Configuring the firewall for Leopard
Christopher Hunt
huntc at internode.on.net
Sat Oct 27 20:30:31 PDT 2007
Ah ha - you were on the right track. I tried modifying the
com.apple.alf property list myself and played around with some of its
settings, restarted socketfilterfw (what looks to be the firewall
process) and Firewall (a user agent - probably for trapping socket
access and asking the user what they want to do etc.). In the end I
rebooted and then the firewall started asking me if I wanted to allow
imapd to connect... then I thought that it had nothing to do with my
mods - simply some timing thing... I then restored the plist back to
what it was, selected "Set access for specific services and
applications", rebooted and presto, the firewall asked me about
imapd's access.
So, here's what you do to enable firewall access for launchd based
user daemons:
1. selected "Set access for specific services and applications"
2. reboot.
Thanks for the inspiration.
Cheers,
-C
On 28/10/2007, at 10:30 AM, Derek Chesterfield wrote:
> Did you try restarting the daemon after you added imapd to the
> firewall?
> The firewall allows/denies when the process opens the listening, not
> for each inbound request.
>
> On 28 Oct 2007, at 00:02, Christopher Hunt wrote:
>
>> Allow me to rephrase my question. :-)
>>
>> I'm having difficulty configuring the Leopard firewall for a
>> service installed via launchd.
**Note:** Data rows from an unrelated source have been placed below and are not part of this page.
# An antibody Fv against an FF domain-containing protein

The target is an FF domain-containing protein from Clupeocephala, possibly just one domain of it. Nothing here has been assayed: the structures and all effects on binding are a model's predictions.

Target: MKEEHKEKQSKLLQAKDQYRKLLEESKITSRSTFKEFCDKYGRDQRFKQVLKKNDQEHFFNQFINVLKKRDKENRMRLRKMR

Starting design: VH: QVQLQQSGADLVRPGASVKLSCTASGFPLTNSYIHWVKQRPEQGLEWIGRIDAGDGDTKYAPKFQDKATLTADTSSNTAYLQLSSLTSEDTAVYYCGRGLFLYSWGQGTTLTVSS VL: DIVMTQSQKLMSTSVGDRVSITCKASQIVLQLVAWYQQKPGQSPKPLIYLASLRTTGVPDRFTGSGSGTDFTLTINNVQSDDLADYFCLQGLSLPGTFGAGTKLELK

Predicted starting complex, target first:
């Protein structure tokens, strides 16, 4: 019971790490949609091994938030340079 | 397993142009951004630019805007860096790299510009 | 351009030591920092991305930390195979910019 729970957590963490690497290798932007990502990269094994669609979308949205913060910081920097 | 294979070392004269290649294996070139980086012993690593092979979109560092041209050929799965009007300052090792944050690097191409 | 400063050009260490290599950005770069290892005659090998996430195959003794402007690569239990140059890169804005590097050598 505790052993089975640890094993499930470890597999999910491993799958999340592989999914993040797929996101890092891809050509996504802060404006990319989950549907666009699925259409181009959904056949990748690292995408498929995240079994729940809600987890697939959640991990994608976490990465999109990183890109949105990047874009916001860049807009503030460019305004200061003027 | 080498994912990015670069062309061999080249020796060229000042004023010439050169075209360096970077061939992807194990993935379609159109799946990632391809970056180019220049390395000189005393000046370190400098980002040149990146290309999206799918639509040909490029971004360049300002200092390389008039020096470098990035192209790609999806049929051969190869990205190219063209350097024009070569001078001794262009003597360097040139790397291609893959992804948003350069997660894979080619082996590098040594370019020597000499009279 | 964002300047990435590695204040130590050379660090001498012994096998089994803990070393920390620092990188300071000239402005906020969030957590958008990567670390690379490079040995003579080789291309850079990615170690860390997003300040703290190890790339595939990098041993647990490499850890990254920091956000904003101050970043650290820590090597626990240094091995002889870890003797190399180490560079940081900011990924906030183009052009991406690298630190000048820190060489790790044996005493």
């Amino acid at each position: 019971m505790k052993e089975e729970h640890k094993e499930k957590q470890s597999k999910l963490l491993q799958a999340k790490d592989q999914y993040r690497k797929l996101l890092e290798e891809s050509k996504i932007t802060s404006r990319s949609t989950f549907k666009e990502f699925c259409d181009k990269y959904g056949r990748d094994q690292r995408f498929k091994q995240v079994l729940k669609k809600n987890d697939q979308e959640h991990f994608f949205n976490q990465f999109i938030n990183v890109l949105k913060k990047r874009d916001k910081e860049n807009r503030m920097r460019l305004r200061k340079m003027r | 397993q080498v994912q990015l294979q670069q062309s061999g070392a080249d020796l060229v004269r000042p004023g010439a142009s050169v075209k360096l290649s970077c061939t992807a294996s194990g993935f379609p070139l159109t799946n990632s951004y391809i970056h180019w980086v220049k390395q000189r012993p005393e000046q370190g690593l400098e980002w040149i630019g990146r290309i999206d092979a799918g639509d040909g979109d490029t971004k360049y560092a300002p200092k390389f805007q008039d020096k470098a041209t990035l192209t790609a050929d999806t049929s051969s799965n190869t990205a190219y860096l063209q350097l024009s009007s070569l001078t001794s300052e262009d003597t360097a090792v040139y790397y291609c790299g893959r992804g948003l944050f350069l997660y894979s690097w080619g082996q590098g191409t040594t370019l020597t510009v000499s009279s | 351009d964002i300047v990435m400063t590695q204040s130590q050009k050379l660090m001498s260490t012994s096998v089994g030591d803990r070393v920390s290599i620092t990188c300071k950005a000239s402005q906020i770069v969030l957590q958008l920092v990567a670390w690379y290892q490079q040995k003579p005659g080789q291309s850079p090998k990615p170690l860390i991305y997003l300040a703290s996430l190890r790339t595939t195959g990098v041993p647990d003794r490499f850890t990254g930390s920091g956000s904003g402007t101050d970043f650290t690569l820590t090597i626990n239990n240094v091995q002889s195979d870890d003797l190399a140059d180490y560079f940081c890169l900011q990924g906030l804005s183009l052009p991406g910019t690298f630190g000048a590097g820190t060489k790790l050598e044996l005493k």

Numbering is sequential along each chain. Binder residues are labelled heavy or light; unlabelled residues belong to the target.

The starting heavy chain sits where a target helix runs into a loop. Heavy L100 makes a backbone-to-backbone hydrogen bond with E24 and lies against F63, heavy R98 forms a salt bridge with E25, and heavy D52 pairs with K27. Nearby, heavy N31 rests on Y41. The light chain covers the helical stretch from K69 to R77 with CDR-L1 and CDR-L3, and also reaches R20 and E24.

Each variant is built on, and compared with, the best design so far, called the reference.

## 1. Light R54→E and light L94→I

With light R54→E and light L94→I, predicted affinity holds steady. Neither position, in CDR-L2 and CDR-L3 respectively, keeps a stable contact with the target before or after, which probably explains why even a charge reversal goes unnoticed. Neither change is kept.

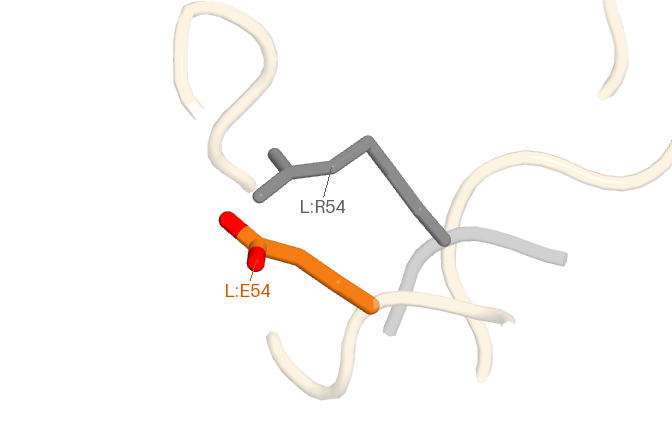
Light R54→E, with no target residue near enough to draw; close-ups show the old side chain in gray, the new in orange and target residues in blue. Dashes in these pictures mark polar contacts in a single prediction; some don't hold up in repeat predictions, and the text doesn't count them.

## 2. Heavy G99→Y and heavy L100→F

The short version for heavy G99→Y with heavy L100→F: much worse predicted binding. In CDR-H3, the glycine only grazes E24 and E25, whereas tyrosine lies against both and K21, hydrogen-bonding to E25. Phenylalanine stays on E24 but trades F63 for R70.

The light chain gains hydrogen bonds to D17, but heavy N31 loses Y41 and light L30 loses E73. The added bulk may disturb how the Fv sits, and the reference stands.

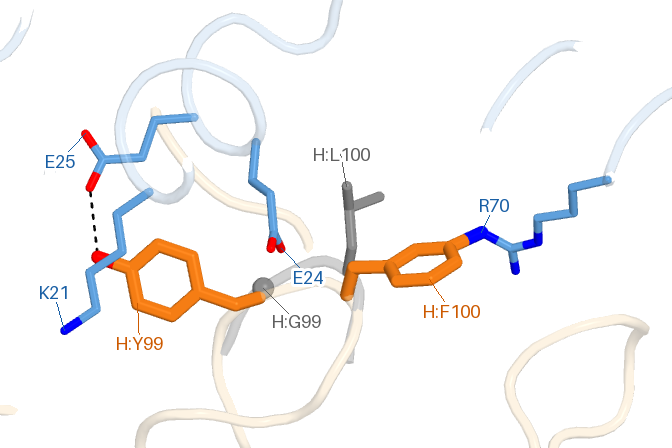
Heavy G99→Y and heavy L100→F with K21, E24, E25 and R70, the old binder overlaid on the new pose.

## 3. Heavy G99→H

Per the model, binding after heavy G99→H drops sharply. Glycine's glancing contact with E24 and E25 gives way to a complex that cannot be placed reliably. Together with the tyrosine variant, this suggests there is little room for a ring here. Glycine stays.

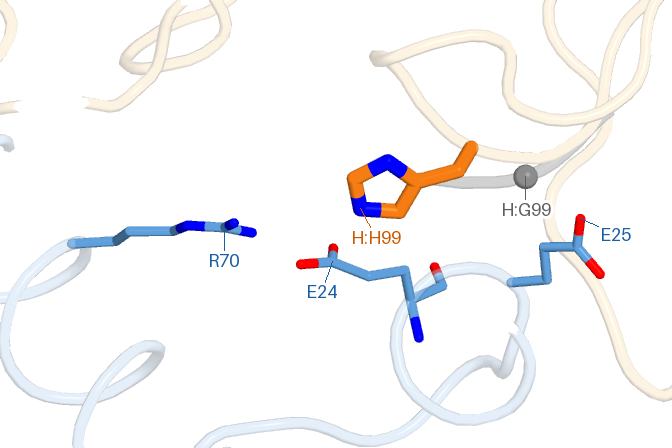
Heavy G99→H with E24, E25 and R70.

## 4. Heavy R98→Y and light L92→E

My service sits on port 993. How do
>> I configure the Leopard firewall to allow incoming traffic on port
>> 993?
>>
>> From what I can see, I can only declare applications via the "Set
>> access for specific services and applications" pane. If I chose the
>> application logically associated with that socket (/usr/local/bin/
>> imapd) then I am not able to connect. However if I disable the
>> firewall (allow all incoming traffic) then my imap clients connect
>> to port 993 successfully.
>>
>> Any pointers further to this and my previous posts?
>>
>> Cheers,
>> -C
>>
>> P.S. port 993 is used to accept imap traffic over ssl - imaps;
>> sorry for not being more specific. From /etc/services:
>> imaps 993/udp # imap4 protocol over TLS/SSL
>> imaps 993/tcp # imap4 protocol over TLS/SSL
>>
>> On 28/10/2007, at 5:40 AM, Dan Shoop wrote:
>>
>>> Oh Leopard. Missed that.
>>>
>>> In that case remove "ipfw" and replace with the word "this".
>>>
>>> And re-read what I said in the last post. Because the answer here
>>> is still going to come down to that if you just enabled the imap
>>> port, however did that with whatever firewall, you've not enabled
>>> port 993 since imap doesn't run on that port.